Nursing Shortage Contributing Factors
- Nursing school enrollment is not growing fast enough to meet the demand.
- Over half of nursing staff is approaching retirement age.
- The aging population of baby boomers requires a need for more nurse care. By 2050, the demographic of people over 65 will have doubled since 2014, reaching 83.7 million.
- Insufficient staffing raises stress, decreases job satisfaction, and drives current nurses to leave the profession.
- High nurse retirement and turnover is affecting access to care, increasing the need for more nurses to better the value of care.
Recruitment and Retention Tactics
In order to confront this nursing shortage, healthcare facilities must find a way to boost recruitment and retention.
While compensation and sign-on bonuses are important, they are taxed. Plus, giving new nurses a sign-on bonus can harbor resentment from tenured nurses (like in this article).

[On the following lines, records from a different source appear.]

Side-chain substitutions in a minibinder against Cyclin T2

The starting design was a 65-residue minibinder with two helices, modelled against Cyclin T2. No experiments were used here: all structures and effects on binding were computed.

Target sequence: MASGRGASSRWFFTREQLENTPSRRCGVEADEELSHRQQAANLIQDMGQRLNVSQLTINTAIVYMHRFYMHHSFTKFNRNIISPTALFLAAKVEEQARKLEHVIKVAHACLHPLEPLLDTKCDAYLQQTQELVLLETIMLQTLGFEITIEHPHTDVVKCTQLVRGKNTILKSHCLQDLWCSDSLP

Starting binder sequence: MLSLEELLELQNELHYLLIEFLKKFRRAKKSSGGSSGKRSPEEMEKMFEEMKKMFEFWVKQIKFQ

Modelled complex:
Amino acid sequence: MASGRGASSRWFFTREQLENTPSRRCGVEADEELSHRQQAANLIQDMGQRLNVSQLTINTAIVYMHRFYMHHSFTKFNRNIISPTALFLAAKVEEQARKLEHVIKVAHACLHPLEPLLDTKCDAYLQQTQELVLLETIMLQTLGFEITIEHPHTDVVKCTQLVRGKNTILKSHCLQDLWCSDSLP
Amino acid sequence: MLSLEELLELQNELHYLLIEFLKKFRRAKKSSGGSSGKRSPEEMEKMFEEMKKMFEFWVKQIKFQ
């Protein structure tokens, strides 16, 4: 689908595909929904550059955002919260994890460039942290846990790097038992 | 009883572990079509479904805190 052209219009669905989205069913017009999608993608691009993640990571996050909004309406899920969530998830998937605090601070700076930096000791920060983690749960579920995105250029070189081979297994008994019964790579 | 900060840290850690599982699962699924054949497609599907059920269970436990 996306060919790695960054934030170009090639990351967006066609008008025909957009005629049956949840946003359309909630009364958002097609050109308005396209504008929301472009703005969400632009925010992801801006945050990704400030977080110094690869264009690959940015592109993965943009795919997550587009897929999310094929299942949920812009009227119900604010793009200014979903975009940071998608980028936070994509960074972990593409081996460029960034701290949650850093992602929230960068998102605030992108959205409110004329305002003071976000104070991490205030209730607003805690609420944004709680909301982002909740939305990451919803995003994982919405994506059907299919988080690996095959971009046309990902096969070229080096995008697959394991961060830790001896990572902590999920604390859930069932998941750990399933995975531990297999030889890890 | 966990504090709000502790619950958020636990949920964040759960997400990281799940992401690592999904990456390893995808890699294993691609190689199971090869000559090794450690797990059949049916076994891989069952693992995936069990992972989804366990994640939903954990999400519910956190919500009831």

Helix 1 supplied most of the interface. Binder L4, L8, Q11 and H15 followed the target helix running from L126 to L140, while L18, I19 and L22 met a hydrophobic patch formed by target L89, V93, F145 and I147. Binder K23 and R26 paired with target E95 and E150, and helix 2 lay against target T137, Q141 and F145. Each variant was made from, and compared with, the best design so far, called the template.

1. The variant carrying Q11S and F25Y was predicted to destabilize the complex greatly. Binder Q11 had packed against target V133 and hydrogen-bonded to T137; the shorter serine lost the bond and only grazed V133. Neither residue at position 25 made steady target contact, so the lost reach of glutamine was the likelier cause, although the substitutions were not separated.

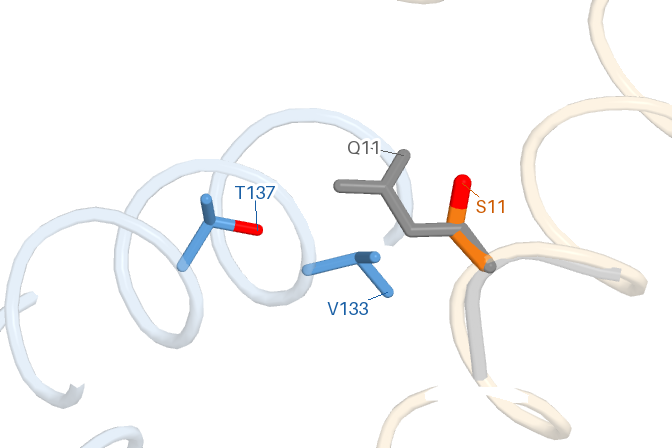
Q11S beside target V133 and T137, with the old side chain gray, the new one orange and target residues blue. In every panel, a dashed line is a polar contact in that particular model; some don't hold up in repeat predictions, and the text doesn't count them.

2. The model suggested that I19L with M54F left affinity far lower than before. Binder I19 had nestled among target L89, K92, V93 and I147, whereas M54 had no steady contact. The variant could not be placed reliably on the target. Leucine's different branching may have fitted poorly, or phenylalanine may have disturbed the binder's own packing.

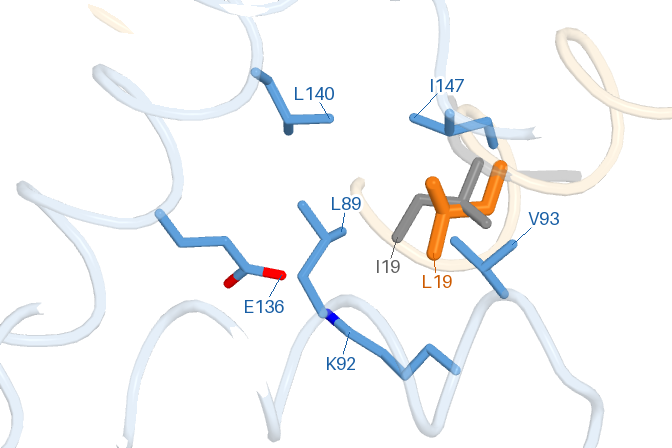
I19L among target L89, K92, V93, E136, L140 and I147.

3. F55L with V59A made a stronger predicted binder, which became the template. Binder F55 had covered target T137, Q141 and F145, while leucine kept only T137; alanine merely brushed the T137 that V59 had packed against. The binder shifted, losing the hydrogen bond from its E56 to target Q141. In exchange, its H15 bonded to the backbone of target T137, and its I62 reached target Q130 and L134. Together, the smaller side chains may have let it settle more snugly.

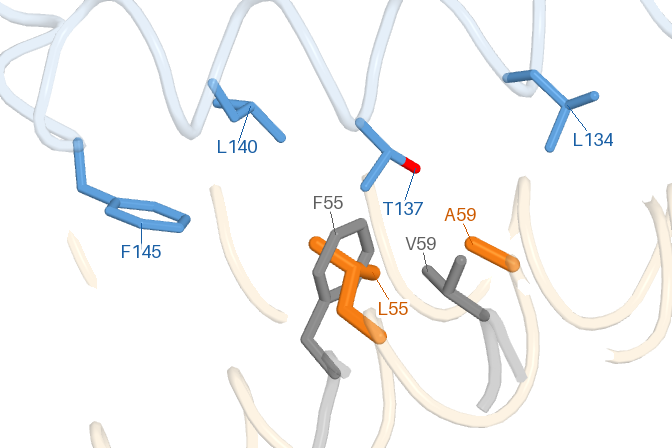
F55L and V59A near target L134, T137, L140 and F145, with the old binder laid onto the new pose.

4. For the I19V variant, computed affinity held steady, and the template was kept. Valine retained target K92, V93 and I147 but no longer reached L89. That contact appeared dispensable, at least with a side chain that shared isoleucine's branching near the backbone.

Benefits are employees’ top consideration before joining or leaving a company, with healthcare benefits being #1. But due to rising healthcare costs, healthcare employers have taken steps to shift more health insurance costs onto employees, which does not create attractive health benefits to boost nurse talent management. Let’s take a look at healthcare industry health benefit trends.

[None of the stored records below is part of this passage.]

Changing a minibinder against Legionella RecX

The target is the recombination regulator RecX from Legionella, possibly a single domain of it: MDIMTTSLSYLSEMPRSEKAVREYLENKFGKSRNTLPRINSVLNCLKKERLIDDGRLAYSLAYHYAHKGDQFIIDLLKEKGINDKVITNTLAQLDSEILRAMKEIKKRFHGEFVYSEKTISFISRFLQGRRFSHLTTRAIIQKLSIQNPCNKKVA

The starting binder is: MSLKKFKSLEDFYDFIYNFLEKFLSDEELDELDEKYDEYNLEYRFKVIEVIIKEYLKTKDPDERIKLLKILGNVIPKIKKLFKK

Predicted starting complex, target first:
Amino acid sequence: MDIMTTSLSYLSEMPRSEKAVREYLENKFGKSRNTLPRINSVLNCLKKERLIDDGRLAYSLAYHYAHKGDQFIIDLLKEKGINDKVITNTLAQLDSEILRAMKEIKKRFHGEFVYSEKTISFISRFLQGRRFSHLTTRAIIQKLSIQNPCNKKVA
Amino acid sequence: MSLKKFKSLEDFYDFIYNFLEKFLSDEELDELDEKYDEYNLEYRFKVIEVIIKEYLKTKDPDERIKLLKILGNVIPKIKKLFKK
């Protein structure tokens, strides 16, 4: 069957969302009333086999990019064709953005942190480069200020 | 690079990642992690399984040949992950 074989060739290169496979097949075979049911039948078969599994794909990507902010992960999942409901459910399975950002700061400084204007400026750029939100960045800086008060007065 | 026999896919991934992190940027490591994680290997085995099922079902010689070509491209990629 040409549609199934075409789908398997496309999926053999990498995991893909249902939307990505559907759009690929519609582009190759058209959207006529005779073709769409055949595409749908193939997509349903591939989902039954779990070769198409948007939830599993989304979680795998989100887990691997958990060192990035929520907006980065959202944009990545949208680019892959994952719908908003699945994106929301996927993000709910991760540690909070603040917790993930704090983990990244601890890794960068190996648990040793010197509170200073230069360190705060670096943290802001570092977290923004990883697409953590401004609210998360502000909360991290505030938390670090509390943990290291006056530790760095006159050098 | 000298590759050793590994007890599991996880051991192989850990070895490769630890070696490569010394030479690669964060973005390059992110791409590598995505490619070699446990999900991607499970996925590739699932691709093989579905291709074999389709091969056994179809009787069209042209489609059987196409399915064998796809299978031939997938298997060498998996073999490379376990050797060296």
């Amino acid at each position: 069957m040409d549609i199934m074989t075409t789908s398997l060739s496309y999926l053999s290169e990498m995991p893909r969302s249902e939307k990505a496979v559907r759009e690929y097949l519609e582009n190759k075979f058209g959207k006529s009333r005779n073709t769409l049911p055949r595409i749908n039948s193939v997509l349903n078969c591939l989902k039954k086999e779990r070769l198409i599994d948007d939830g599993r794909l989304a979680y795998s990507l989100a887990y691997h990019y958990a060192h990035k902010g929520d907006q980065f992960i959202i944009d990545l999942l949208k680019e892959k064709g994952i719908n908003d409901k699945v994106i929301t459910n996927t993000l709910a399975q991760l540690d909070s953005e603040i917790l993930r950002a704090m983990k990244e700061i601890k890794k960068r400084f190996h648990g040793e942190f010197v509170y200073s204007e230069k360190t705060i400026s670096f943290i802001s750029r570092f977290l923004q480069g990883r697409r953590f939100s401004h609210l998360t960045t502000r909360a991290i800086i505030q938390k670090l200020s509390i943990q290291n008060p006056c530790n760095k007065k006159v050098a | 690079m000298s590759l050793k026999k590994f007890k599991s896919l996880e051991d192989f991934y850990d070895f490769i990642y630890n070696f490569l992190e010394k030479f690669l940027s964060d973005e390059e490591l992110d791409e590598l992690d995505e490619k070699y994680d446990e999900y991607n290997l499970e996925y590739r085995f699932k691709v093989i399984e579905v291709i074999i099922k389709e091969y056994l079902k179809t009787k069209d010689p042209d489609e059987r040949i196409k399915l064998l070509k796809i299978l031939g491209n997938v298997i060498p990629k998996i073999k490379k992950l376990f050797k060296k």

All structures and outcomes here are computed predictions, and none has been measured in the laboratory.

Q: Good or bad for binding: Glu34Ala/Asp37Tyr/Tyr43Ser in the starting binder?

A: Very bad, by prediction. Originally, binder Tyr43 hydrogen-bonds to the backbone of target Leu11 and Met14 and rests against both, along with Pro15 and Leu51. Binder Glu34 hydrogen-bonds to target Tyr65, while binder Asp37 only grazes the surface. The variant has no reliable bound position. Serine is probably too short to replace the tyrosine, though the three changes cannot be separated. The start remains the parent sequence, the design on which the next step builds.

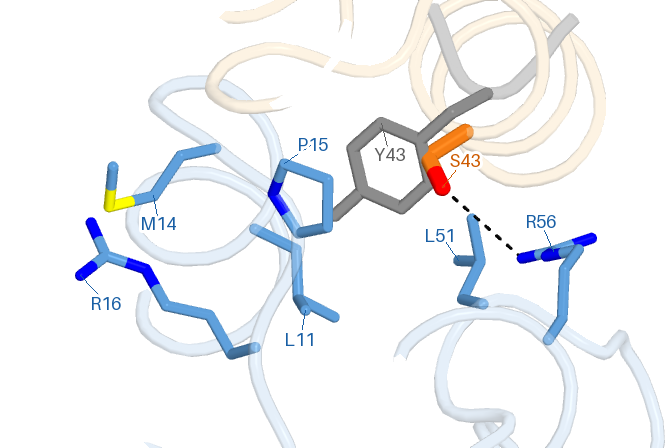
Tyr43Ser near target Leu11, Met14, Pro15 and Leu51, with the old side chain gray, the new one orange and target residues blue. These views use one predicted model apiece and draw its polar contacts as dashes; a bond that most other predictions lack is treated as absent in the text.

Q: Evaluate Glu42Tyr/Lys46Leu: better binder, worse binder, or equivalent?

Healthcare Employee Health Benefit Trends
- 73% of healthcare employers offer at least one HDHP—that’s up 56% from last year.
- Employees have shown a below average willingness to buy in to HSAs and voluntary benefits
- Traditional healthcare plans like PPOs and HMOs are more expensive, with employee contributions up 24% and employer contributions down 11% since 2016. These plans also have deductibles much higher than the average.
- Despite their higher price, employees are more likely to opt for traditional health plans than an HDHP.
Boost Benefits and Recruitment/Retention
With these statistics in mind, it is clear that healthcare employers need to improve health benefits for their nursing staff in order to bolster their recruitment and retention aims.
While supplemental voluntary plans offer a way to provide additional coverage on top of the primary plan, employees don’t seem to be buying in to it. This could be because these plans are typically employee-funded, so it isn’t actually another benefit for the employee, but instead another expense. HSAs are also lacking employee support. This could be because they don’t offer true insurance protection and are relatively limited.
Luckily, there is another supplemental health benefit that provides employer-paid insurance with annual coverage from $5,000 to $100,000 called supplemental expense reimbursed insurance. This is the perfect benefit to boost talent management because it can be offered to select employee classes, so it’s possible to enhance coverage for just the nursing staff.
Expense reimbursed insurance is also more powerful than a pay increase or sign-on bonus because premium and reimbursements aren’t subject to payroll taxes.* That means employers can spend less to provide nurses with more value.
And finally, because of the carve-out coverage, healthcare employers can still keep their benefits budget in check because they won’t have to increase the company’s overall healthcare expenditure to increase health benefits for just the nurses.
This is the optimal solution for healthcare employers to boost their health benefits, improve the nursing shortage, and keep costs in-line.